Lips: Das liegt an der Mentalität. Das muss mit dem Grund zu tun haben, wieso du es tust, wieso du Musik spielst. Und wenn dein Grund dafür nur darin liegt, viel Geld zu verdienen, ist das nicht unser Ding. Diese Mentalität ist aber einer der Stützpfeiler von Amerika. Der fundamentale Aspekt in Amerika ist es, das grosse Geld zu machen. Wenn die einer Band beitreten und diese Band dann nicht oder nur wenig Geld verdient, dann treten sie wieder aus und gehen zur nächsten Band. Die jagen nur dem Geld nach.

Robb: Und sobald sie es gefunden haben und ihre ihrem Gehaltscheck in den Händen halten, fangen sie an, Drogen zu nehmen und sich selbst zu töten. Am Ende stehen sie wieder mit nichts da.

MF: Aber wie gross ist die Chance überhaupt, als Metal-Band Geld zu verdienen?

Lips: Sehr, sehr klein. Und darum kann der Grund, diese Musik überhaupt zu spielen, nur sein, weil du sie liebst. Weil wenn du es nur machst, weil du damit viel Geld verdienen willst, dann spielst du die (betont es) falsche Musik. Denn dann sollte man Country oder Western spielen.

Robb: Das Ganze mit der Rockmusik ist heute schwierig. Man kann vielleicht davon leben. Aber es ist schwierig heute noch die breite Masse zu erreichen. Aber die Rockmusik lebt immer noch. Sie lebt noch! Es ist zwar eher ein Zigeunerleben mit ein wenig Klasse. Das tun wir. Ein reines Zigeunerleben wäre ohne Klasse.
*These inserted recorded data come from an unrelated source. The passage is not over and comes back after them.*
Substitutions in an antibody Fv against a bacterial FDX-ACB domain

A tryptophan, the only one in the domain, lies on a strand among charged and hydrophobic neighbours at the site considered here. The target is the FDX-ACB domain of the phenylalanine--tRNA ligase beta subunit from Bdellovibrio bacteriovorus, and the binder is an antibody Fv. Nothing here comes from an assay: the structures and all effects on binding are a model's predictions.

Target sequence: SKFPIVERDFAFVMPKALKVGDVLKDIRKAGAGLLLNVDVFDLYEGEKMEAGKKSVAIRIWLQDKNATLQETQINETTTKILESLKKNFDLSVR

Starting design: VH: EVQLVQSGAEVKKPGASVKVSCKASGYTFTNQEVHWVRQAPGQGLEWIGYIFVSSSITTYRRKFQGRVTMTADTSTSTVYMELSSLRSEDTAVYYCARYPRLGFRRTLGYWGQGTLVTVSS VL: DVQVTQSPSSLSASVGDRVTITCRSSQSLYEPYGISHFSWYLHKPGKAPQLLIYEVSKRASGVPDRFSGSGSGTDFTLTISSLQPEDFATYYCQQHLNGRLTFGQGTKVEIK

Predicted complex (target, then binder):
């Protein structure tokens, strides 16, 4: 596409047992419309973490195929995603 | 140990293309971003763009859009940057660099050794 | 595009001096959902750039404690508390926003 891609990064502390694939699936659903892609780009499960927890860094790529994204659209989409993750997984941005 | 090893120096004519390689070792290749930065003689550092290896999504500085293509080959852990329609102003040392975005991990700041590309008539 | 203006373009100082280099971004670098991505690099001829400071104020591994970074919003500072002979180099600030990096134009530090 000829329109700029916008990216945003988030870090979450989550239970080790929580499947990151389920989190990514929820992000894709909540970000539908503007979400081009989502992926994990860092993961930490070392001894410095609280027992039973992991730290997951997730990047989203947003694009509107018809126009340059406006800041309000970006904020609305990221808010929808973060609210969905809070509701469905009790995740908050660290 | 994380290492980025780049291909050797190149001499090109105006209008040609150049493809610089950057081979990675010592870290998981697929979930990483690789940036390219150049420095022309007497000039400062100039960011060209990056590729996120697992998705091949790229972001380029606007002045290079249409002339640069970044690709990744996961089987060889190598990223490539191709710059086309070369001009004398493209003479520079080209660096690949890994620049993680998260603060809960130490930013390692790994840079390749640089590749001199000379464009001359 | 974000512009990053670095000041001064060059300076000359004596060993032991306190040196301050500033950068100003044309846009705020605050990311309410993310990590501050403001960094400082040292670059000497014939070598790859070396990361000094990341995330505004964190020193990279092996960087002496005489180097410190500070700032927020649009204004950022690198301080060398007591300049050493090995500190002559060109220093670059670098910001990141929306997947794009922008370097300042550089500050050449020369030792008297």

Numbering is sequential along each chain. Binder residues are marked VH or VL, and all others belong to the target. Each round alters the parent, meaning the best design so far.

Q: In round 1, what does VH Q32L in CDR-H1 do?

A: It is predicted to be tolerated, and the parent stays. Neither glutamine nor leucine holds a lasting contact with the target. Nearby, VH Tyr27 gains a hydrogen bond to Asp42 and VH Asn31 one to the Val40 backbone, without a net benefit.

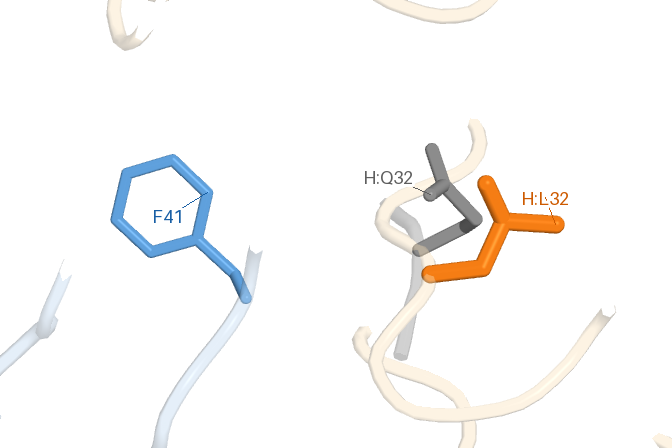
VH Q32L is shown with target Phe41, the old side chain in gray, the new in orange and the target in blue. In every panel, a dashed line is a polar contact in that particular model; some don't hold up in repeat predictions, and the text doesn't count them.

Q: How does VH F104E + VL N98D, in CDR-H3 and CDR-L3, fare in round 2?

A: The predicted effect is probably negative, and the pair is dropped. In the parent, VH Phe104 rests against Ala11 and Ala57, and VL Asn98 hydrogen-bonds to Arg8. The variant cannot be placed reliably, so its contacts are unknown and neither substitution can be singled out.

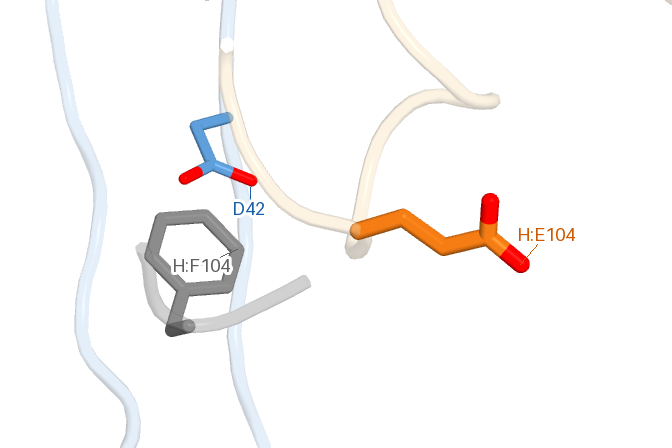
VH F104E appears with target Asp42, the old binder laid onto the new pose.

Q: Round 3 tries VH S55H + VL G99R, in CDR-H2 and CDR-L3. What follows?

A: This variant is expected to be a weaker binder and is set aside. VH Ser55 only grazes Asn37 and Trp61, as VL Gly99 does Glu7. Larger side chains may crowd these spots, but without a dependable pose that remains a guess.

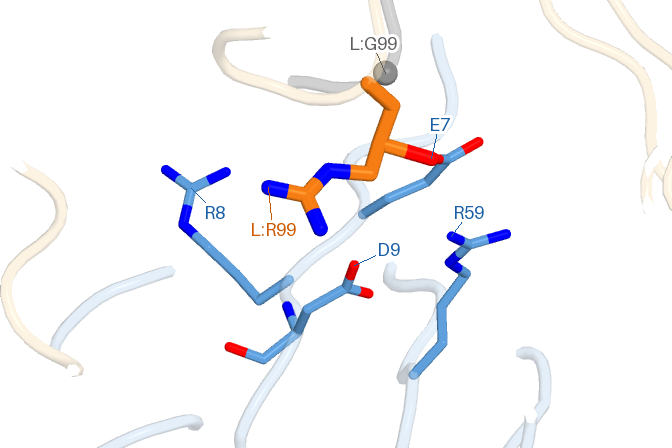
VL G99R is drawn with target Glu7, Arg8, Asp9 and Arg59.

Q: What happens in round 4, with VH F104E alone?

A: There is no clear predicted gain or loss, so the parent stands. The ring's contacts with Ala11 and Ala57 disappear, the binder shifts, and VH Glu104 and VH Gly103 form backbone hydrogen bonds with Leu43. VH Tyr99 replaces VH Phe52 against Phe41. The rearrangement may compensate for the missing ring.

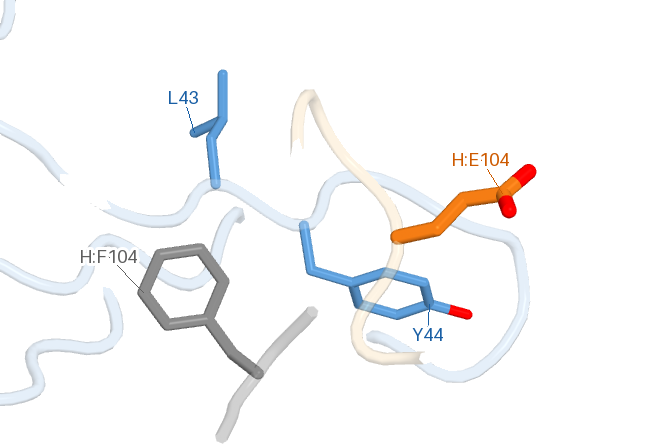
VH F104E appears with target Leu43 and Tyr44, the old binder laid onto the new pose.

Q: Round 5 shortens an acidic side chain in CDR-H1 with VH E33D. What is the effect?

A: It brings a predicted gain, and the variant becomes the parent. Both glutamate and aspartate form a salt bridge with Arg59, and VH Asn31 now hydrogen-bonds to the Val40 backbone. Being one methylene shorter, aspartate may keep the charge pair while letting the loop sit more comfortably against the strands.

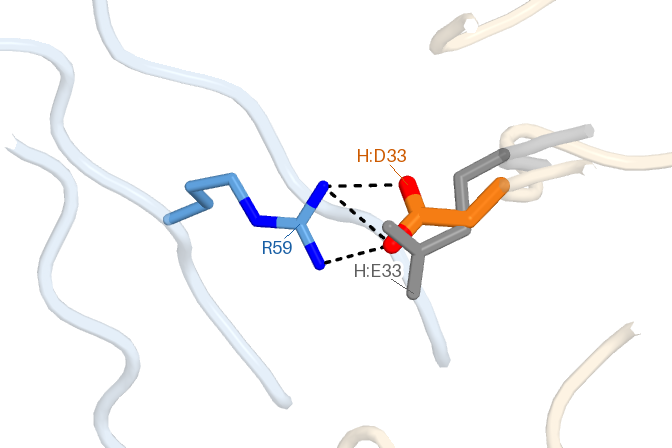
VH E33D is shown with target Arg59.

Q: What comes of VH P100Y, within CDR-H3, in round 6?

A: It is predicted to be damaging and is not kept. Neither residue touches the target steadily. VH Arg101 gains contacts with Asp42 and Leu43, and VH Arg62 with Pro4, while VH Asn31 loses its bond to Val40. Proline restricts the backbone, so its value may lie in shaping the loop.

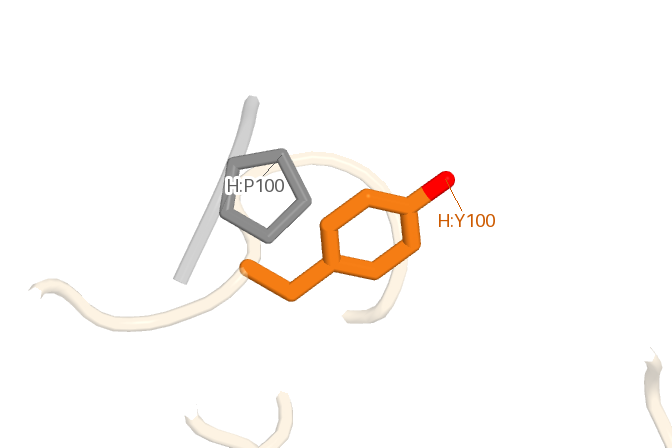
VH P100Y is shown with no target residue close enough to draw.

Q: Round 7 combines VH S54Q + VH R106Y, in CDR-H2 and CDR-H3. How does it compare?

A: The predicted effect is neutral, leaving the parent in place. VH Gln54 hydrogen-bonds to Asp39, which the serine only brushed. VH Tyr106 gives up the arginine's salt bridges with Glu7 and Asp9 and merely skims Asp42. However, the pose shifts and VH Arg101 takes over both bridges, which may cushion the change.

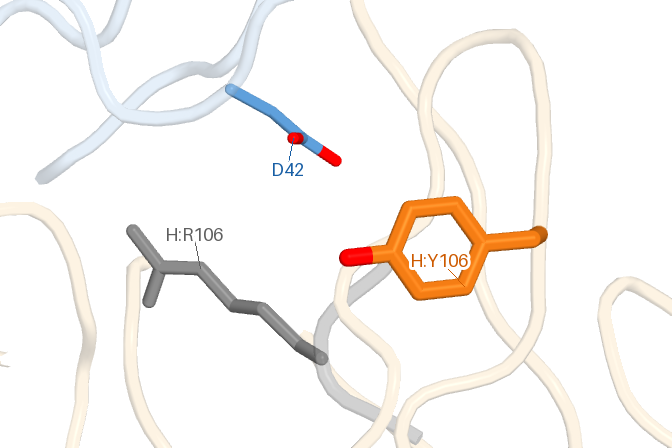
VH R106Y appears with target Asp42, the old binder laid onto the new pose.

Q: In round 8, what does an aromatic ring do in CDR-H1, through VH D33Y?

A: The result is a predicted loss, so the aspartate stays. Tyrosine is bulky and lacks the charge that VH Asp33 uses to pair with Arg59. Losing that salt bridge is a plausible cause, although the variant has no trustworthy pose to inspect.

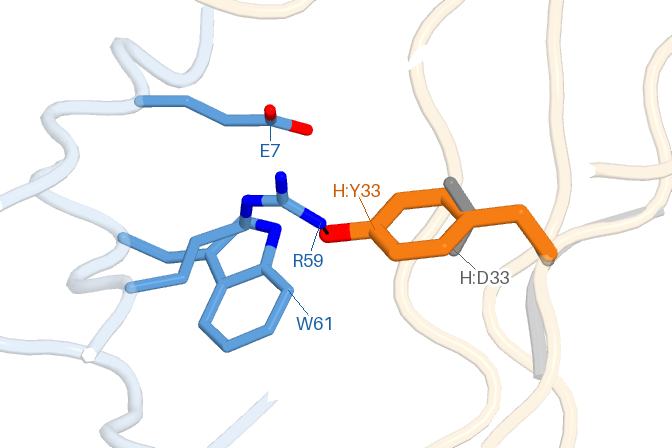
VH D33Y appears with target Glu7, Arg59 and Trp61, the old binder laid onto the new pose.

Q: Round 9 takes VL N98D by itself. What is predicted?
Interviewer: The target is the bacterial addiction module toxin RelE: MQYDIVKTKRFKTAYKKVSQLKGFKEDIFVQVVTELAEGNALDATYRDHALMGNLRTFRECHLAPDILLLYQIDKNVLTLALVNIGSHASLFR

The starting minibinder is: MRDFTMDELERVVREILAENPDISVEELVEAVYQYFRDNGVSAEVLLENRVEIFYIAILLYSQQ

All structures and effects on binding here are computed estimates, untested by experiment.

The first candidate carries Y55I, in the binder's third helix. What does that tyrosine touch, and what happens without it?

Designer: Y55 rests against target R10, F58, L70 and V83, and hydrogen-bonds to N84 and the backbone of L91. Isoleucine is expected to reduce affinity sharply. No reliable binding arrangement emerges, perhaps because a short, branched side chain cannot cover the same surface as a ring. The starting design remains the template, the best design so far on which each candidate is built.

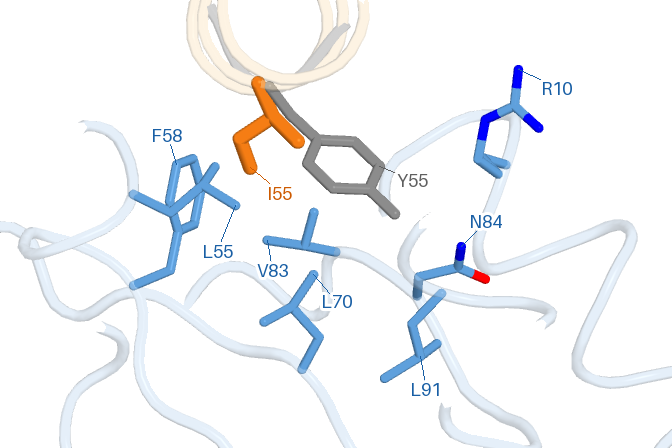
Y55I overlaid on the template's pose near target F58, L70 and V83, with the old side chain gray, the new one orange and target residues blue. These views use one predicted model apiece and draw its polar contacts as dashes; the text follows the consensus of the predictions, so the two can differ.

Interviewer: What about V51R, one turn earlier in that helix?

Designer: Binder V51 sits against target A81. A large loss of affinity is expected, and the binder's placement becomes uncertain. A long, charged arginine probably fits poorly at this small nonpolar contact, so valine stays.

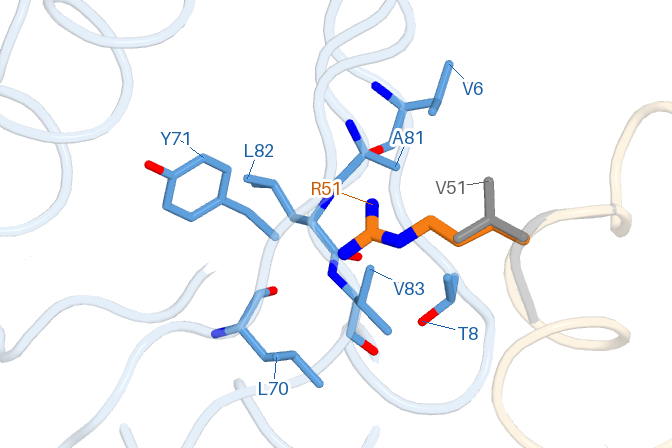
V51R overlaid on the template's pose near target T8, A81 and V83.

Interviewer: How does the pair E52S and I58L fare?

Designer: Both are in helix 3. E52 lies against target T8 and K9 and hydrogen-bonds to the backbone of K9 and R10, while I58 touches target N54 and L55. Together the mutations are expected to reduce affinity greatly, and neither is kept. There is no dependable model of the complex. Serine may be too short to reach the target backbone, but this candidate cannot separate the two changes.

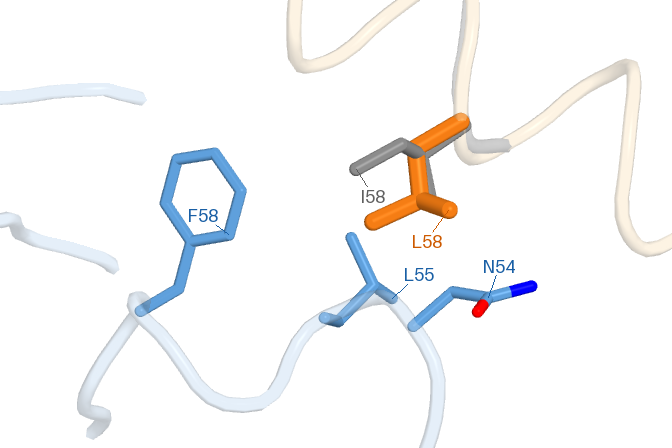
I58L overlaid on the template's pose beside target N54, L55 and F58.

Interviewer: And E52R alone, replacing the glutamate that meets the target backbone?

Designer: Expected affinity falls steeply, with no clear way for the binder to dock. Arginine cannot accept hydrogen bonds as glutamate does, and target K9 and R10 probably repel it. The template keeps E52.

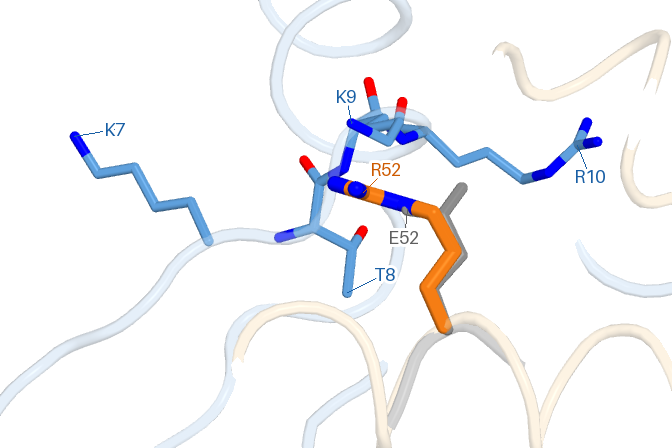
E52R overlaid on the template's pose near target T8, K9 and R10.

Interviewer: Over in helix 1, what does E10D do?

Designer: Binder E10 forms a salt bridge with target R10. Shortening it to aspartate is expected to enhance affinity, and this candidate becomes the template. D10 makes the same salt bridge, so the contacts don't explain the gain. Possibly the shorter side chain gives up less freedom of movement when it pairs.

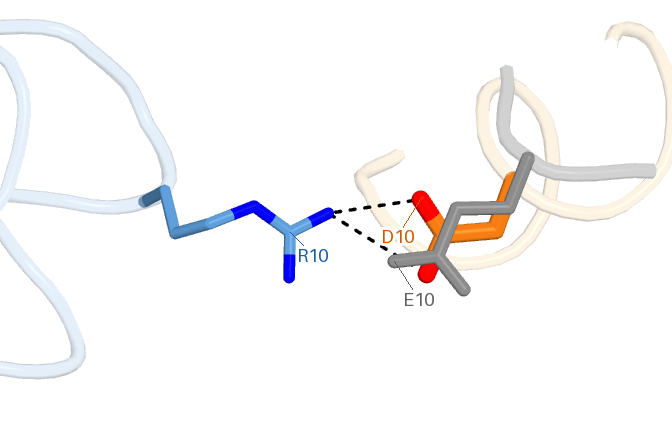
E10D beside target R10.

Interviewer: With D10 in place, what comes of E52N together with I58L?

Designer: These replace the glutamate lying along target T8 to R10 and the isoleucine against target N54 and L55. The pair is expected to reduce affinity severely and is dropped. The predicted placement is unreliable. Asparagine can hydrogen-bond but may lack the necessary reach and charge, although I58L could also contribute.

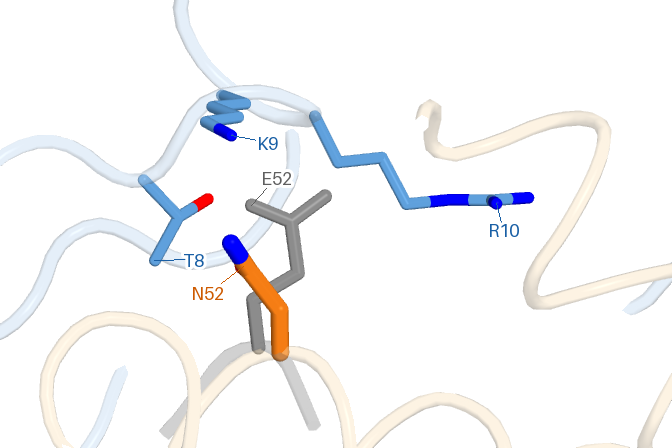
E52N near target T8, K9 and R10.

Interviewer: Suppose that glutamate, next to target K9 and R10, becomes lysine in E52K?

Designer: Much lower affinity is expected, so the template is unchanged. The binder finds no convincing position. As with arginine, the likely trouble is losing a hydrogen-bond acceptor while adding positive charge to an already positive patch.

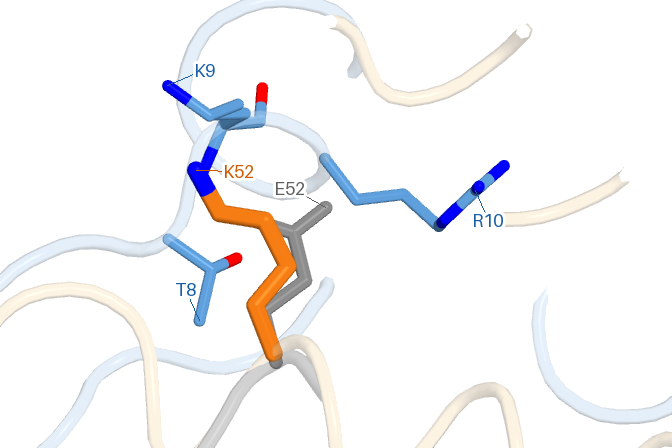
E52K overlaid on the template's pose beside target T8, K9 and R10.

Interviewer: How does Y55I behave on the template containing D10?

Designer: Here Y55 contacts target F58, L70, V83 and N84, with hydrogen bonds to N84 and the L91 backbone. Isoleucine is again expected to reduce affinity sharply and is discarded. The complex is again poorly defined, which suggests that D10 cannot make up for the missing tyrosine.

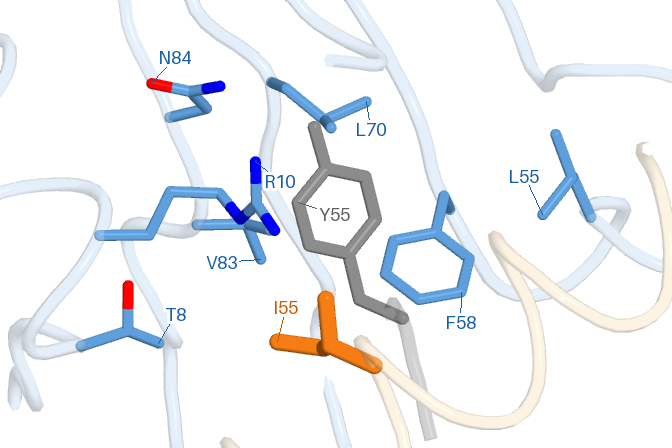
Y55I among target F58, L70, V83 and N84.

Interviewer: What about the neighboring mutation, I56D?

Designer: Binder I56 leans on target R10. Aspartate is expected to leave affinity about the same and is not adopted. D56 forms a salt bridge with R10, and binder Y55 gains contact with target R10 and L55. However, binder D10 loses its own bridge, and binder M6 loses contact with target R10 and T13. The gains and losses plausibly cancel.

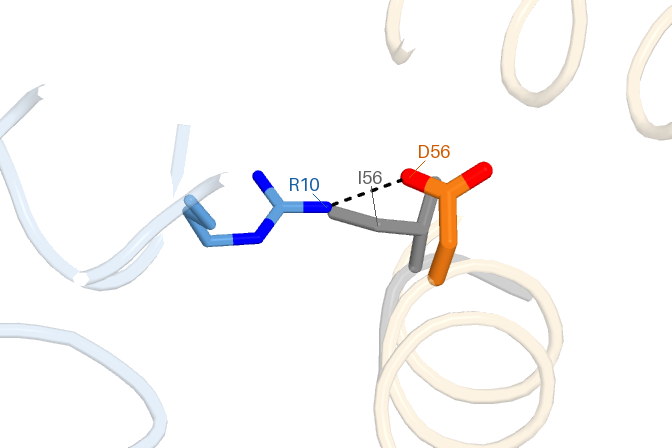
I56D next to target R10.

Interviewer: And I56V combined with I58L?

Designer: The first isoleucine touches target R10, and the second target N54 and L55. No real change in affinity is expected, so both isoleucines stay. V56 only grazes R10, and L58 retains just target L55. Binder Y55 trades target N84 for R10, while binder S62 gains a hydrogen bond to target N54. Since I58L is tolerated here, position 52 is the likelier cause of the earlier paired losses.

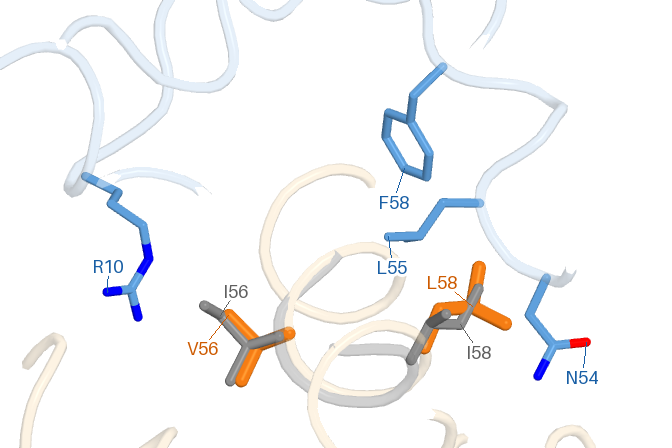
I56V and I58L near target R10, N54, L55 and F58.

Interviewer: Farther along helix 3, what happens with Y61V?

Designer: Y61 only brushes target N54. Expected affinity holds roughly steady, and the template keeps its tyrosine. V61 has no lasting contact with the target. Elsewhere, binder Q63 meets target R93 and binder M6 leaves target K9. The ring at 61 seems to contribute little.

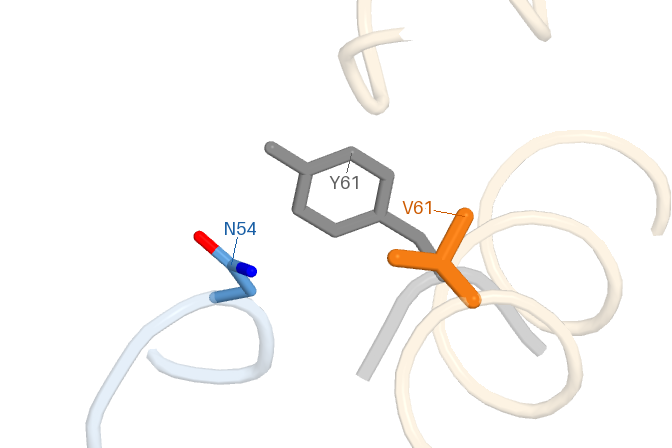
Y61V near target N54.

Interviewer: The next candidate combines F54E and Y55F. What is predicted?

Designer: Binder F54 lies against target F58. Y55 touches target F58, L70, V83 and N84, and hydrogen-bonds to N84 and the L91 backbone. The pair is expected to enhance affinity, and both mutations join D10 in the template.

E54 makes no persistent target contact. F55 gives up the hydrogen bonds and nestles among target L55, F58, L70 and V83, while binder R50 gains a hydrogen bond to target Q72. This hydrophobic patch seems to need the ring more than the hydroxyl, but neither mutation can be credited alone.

Aber da wir ein wenig Geld verdienen, hat es ein wenig Klasse. Um Millionär zu werden, müsstet du einen grossen Radiohit schreiben. Aber wir wollen das nicht. Wir spielen einfach lieber unsere Musik vor ein paar Leuten. Metalbands müssen live spielen. Nur so kann man bekannt und erfolgreich werden.